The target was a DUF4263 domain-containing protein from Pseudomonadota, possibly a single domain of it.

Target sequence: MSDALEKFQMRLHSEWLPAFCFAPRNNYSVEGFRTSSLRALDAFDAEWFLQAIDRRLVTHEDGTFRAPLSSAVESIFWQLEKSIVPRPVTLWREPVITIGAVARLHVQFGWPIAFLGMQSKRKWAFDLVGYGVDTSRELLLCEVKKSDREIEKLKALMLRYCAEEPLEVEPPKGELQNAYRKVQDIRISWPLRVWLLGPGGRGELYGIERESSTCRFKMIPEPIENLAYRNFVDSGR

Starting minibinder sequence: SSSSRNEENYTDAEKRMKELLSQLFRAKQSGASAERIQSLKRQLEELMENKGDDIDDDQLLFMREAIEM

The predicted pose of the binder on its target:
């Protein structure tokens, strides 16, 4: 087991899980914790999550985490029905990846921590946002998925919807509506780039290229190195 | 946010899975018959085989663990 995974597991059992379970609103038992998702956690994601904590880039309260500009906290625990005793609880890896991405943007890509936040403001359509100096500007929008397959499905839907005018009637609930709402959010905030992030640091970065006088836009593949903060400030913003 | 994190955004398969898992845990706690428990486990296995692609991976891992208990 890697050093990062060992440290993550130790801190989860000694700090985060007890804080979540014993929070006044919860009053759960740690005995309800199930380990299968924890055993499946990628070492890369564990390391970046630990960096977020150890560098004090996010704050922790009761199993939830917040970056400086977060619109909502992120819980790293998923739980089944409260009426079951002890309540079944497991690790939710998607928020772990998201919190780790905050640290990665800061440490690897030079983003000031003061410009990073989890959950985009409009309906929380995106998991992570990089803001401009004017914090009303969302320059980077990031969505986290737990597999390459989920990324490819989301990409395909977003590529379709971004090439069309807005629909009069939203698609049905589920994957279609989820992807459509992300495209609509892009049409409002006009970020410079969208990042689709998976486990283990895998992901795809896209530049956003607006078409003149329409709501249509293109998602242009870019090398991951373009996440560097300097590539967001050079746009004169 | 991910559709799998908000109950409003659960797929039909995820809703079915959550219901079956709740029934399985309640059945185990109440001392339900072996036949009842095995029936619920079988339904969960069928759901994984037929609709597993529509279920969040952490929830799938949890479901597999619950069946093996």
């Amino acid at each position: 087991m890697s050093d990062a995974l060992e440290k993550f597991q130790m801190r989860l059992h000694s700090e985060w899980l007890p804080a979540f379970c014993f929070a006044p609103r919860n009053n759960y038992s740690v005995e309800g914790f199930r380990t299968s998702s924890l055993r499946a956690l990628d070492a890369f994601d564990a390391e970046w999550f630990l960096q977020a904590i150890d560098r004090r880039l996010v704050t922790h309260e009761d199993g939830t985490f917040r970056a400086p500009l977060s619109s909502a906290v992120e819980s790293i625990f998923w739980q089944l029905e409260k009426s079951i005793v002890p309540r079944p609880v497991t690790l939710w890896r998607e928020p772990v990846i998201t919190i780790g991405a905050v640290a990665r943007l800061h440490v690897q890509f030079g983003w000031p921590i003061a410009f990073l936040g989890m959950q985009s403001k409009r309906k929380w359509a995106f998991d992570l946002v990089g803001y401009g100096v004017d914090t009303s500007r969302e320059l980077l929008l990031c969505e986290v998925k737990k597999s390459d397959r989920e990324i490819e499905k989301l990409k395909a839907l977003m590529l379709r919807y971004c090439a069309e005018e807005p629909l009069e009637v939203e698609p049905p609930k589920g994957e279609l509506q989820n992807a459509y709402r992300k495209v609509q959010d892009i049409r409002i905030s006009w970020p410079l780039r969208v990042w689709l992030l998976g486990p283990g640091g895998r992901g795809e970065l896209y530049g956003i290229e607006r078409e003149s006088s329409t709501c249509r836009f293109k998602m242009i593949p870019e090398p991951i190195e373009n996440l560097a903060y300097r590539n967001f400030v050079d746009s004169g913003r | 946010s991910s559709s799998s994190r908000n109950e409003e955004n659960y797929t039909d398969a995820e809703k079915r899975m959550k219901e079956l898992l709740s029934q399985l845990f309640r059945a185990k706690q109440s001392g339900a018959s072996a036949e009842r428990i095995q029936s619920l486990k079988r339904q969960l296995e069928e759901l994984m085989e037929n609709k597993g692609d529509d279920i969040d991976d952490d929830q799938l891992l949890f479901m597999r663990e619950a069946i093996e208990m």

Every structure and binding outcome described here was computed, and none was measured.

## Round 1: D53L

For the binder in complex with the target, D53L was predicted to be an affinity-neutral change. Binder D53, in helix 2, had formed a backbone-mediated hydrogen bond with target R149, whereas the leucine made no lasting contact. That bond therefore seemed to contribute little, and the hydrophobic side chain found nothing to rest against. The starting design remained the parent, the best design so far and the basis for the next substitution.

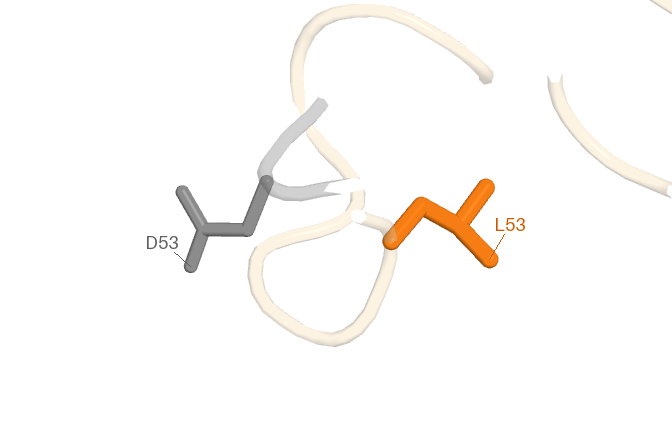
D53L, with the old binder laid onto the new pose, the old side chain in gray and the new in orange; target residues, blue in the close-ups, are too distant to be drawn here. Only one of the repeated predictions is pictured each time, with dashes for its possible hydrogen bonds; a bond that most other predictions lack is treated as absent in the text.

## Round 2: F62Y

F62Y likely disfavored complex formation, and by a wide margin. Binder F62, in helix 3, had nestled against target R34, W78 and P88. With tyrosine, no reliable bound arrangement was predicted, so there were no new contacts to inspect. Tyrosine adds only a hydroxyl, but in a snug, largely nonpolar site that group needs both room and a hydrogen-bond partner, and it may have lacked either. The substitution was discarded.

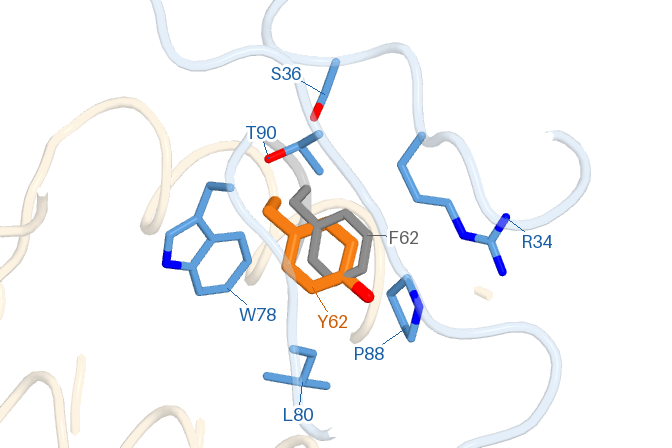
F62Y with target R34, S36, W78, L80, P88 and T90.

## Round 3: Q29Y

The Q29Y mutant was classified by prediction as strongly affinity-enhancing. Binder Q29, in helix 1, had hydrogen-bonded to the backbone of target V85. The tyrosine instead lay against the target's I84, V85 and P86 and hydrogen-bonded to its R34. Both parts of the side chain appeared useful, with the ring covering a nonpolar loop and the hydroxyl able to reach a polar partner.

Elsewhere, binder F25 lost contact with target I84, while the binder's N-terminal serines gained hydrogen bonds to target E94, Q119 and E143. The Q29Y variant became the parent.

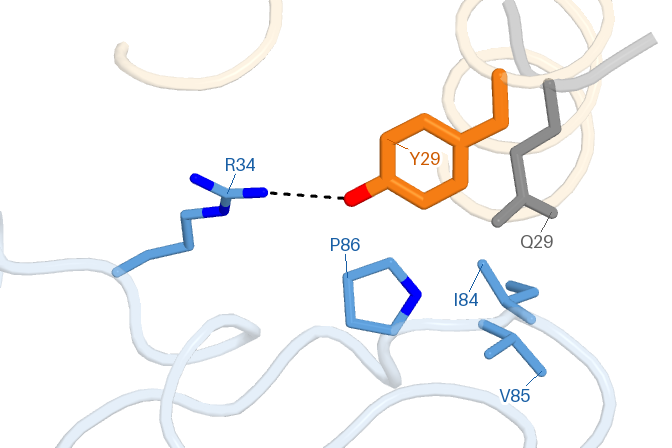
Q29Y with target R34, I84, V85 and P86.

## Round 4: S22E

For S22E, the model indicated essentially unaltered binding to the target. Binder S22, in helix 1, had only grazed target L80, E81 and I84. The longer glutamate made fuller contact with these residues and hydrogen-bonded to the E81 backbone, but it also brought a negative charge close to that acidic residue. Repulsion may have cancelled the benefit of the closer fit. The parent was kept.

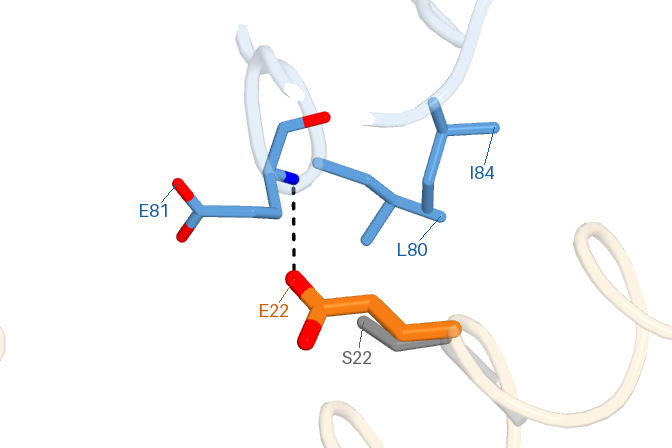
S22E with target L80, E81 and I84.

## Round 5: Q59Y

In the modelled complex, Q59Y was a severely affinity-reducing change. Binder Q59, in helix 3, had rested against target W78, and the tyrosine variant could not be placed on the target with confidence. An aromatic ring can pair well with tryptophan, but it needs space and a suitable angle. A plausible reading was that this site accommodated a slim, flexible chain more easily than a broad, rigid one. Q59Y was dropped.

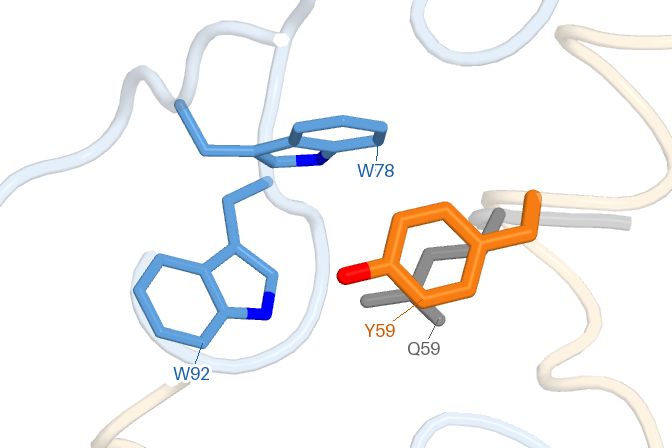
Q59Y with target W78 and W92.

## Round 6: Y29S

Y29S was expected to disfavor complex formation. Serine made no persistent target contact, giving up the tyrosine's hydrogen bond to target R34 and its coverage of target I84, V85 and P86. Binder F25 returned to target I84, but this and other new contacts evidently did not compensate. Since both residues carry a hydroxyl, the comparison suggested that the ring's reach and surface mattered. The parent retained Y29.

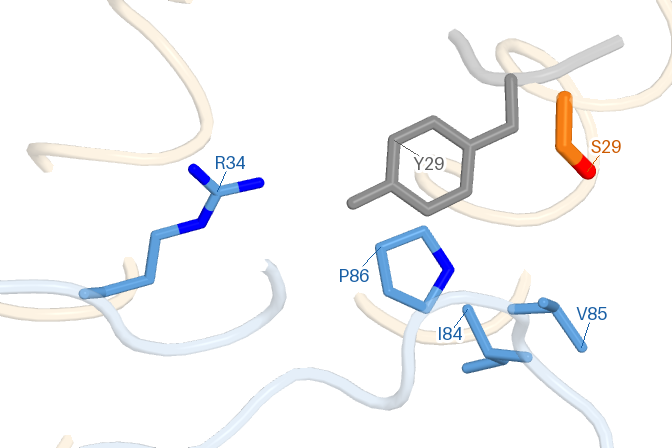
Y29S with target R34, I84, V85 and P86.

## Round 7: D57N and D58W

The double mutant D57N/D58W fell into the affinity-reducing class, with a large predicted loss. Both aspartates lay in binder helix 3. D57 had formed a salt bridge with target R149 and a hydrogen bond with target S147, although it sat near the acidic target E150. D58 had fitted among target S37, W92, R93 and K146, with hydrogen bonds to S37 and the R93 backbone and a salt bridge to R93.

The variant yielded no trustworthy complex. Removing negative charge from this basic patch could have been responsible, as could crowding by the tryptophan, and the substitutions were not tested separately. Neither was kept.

§ Your assignment:
Give back the data verbatim. The pictures are not part of the copy.

§ Answer:
The target was a DUF4263 domain-containing protein from Pseudomonadota, possibly a single domain of it.

Target sequence: MSDALEKFQMRLHSEWLPAFCFAPRNNYSVEGFRTSSLRALDAFDAEWFLQAIDRRLVTHEDGTFRAPLSSAVESIFWQLEKSIVPRPVTLWREPVITIGAVARLHVQFGWPIAFLGMQSKRKWAFDLVGYGVDTSRELLLCEVKKSDREIEKLKALMLRYCAEEPLEVEPPKGELQNAYRKVQDIRISWPLRVWLLGPGGRGELYGIERESSTCRFKMIPEPIENLAYRNFVDSGR

Starting minibinder sequence: SSSSRNEENYTDAEKRMKELLSQLFRAKQSGASAERIQSLKRQLEELMENKGDDIDDDQLLFMREAIEM

The predicted pose of the binder on its target:
């Protein structure tokens, strides 16, 4: 087991899980914790999550985490029905990846921590946002998925919807509506780039290229190195 | 946010899975018959085989663990 995974597991059992379970609103038992998702956690994601904590880039309260500009906290625990005793609880890896991405943007890509936040403001359509100096500007929008397959499905839907005018009637609930709402959010905030992030640091970065006088836009593949903060400030913003 | 994190955004398969898992845990706690428990486990296995692609991976891992208990 890697050093990062060992440290993550130790801190989860000694700090985060007890804080979540014993929070006044919860009053759960740690005995309800199930380990299968924890055993499946990628070492890369564990390391970046630990960096977020150890560098004090996010704050922790009761199993939830917040970056400086977060619109909502992120819980790293998923739980089944409260009426079951002890309540079944497991690790939710998607928020772990998201919190780790905050640290990665800061440490690897030079983003000031003061410009990073989890959950985009409009309906929380995106998991992570990089803001401009004017914090009303969302320059980077990031969505986290737990597999390459989920990324490819989301990409395909977003590529379709971004090439069309807005629909009069939203698609049905589920994957279609989820992807459509992300495209609509892009049409409002006009970020410079969208990042689709998976486990283990895998992901795809896209530049956003607006078409003149329409709501249509293109998602242009870019090398991951373009996440560097300097590539967001050079746009004169 | 991910559709799998908000109950409003659960797929039909995820809703079915959550219901079956709740029934399985309640059945185990109440001392339900072996036949009842095995029936619920079988339904969960069928759901994984037929609709597993529509279920969040952490929830799938949890479901597999619950069946093996």
């Amino acid at each position: 087991m890697s050093d990062a995974l060992e440290k993550f597991q130790m801190r989860l059992h000694s700090e985060w899980l007890p804080a979540f379970c014993f929070a006044p609103r919860n009053n759960y038992s740690v005995e309800g914790f199930r380990t299968s998702s924890l055993r499946a956690l990628d070492a890369f994601d564990a390391e970046w999550f630990l960096q977020a904590i150890d560098r004090r880039l996010v704050t922790h309260e009761d199993g939830t985490f917040r970056a400086p500009l977060s619109s909502a906290v992120e819980s790293i625990f998923w739980q089944l029905e409260k009426s079951i005793v002890p309540r079944p609880v497991t690790l939710w890896r998607e928020p772990v990846i998201t919190i780790g991405a905050v640290a990665r943007l800061h440490v690897q890509f030079g983003w000031p921590i003061a410009f990073l936040g989890m959950q985009s403001k409009r309906k929380w359509a995106f998991d992570l946002v990089g803001y401009g100096v004017d914090t009303s500007r969302e320059l980077l929008l990031c969505e986290v998925k737990k597999s390459d397959r989920e990324i490819e499905k989301l990409k395909a839907l977003m590529l379709r919807y971004c090439a069309e005018e807005p629909l009069e009637v939203e698609p049905p609930k589920g994957e279609l509506q989820n992807a459509y709402r992300k495209v609509q959010d892009i049409r409002i905030s006009w970020p410079l780039r969208v990042w689709l992030l998976g486990p283990g640091g895998r992901g795809e970065l896209y530049g956003i290229e607006r078409e003149s006088s329409t709501c249509r836009f293109k998602m242009i593949p870019e090398p991951i190195e373009n996440l560097a903060y300097r590539n967001f400030v050079d746009s004169g913003r | 946010s991910s559709s799998s994190r908000n109950e409003e955004n659960y797929t039909d398969a995820e809703k079915r899975m959550k219901e079956l898992l709740s029934q399985l845990f309640r059945a185990k706690q109440s001392g339900a018959s072996a036949e009842r428990i095995q029936s619920l486990k079988r339904q969960l296995e069928e759901l994984m085989e037929n609709k597993g692609d529509d279920i969040d991976d952490d929830q799938l891992l949890f479901m597999r663990e619950a069946i093996e208990m």

Every structure and binding outcome described here was computed, and none was measured.

## Round 1: D53L

For the binder in complex with the target, D53L was predicted to be an affinity-neutral change. Binder D53, in helix 2, had formed a backbone-mediated hydrogen bond with target R149, whereas the leucine made no lasting contact. That bond therefore seemed to contribute little, and the hydrophobic side chain found nothing to rest against. The starting design remained the parent, the best design so far and the basis for the next substitution.

D53L, with the old binder laid onto the new pose, the old side chain in gray and the new in orange; target residues, blue in the close-ups, are too distant to be drawn here. Only one of the repeated predictions is pictured each time, with dashes for its possible hydrogen bonds; a bond that most other predictions lack is treated as absent in the text.

## Round 2: F62Y

F62Y likely disfavored complex formation, and by a wide margin. Binder F62, in helix 3, had nestled against target R34, W78 and P88. With tyrosine, no reliable bound arrangement was predicted, so there were no new contacts to inspect. Tyrosine adds only a hydroxyl, but in a snug, largely nonpolar site that group needs both room and a hydrogen-bond partner, and it may have lacked either. The substitution was discarded.

F62Y with target R34, S36, W78, L80, P88 and T90.

## Round 3: Q29Y

The Q29Y mutant was classified by prediction as strongly affinity-enhancing. Binder Q29, in helix 1, had hydrogen-bonded to the backbone of target V85. The tyrosine instead lay against the target's I84, V85 and P86 and hydrogen-bonded to its R34. Both parts of the side chain appeared useful, with the ring covering a nonpolar loop and the hydroxyl able to reach a polar partner.

Elsewhere, binder F25 lost contact with target I84, while the binder's N-terminal serines gained hydrogen bonds to target E94, Q119 and E143. The Q29Y variant became the parent.

Q29Y with target R34, I84, V85 and P86.

## Round 4: S22E

For S22E, the model indicated essentially unaltered binding to the target. Binder S22, in helix 1, had only grazed target L80, E81 and I84. The longer glutamate made fuller contact with these residues and hydrogen-bonded to the E81 backbone, but it also brought a negative charge close to that acidic residue. Repulsion may have cancelled the benefit of the closer fit. The parent was kept.

S22E with target L80, E81 and I84.

## Round 5: Q59Y

In the modelled complex, Q59Y was a severely affinity-reducing change. Binder Q59, in helix 3, had rested against target W78, and the tyrosine variant could not be placed on the target with confidence. An aromatic ring can pair well with tryptophan, but it needs space and a suitable angle. A plausible reading was that this site accommodated a slim, flexible chain more easily than a broad, rigid one. Q59Y was dropped.

Q59Y with target W78 and W92.

## Round 6: Y29S

Y29S was expected to disfavor complex formation. Serine made no persistent target contact, giving up the tyrosine's hydrogen bond to target R34 and its coverage of target I84, V85 and P86. Binder F25 returned to target I84, but this and other new contacts evidently did not compensate. Since both residues carry a hydroxyl, the comparison suggested that the ring's reach and surface mattered. The parent retained Y29.

Y29S with target R34, I84, V85 and P86.

## Round 7: D57N and D58W

The double mutant D57N/D58W fell into the affinity-reducing class, with a large predicted loss. Both aspartates lay in binder helix 3. D57 had formed a salt bridge with target R149 and a hydrogen bond with target S147, although it sat near the acidic target E150. D58 had fitted among target S37, W92, R93 and K146, with hydrogen bonds to S37 and the R93 backbone and a salt bridge to R93.

The variant yielded no trustworthy complex. Removing negative charge from this basic patch could have been responsible, as could crowding by the tryptophan, and the substitutions were not tested separately. Neither was kept.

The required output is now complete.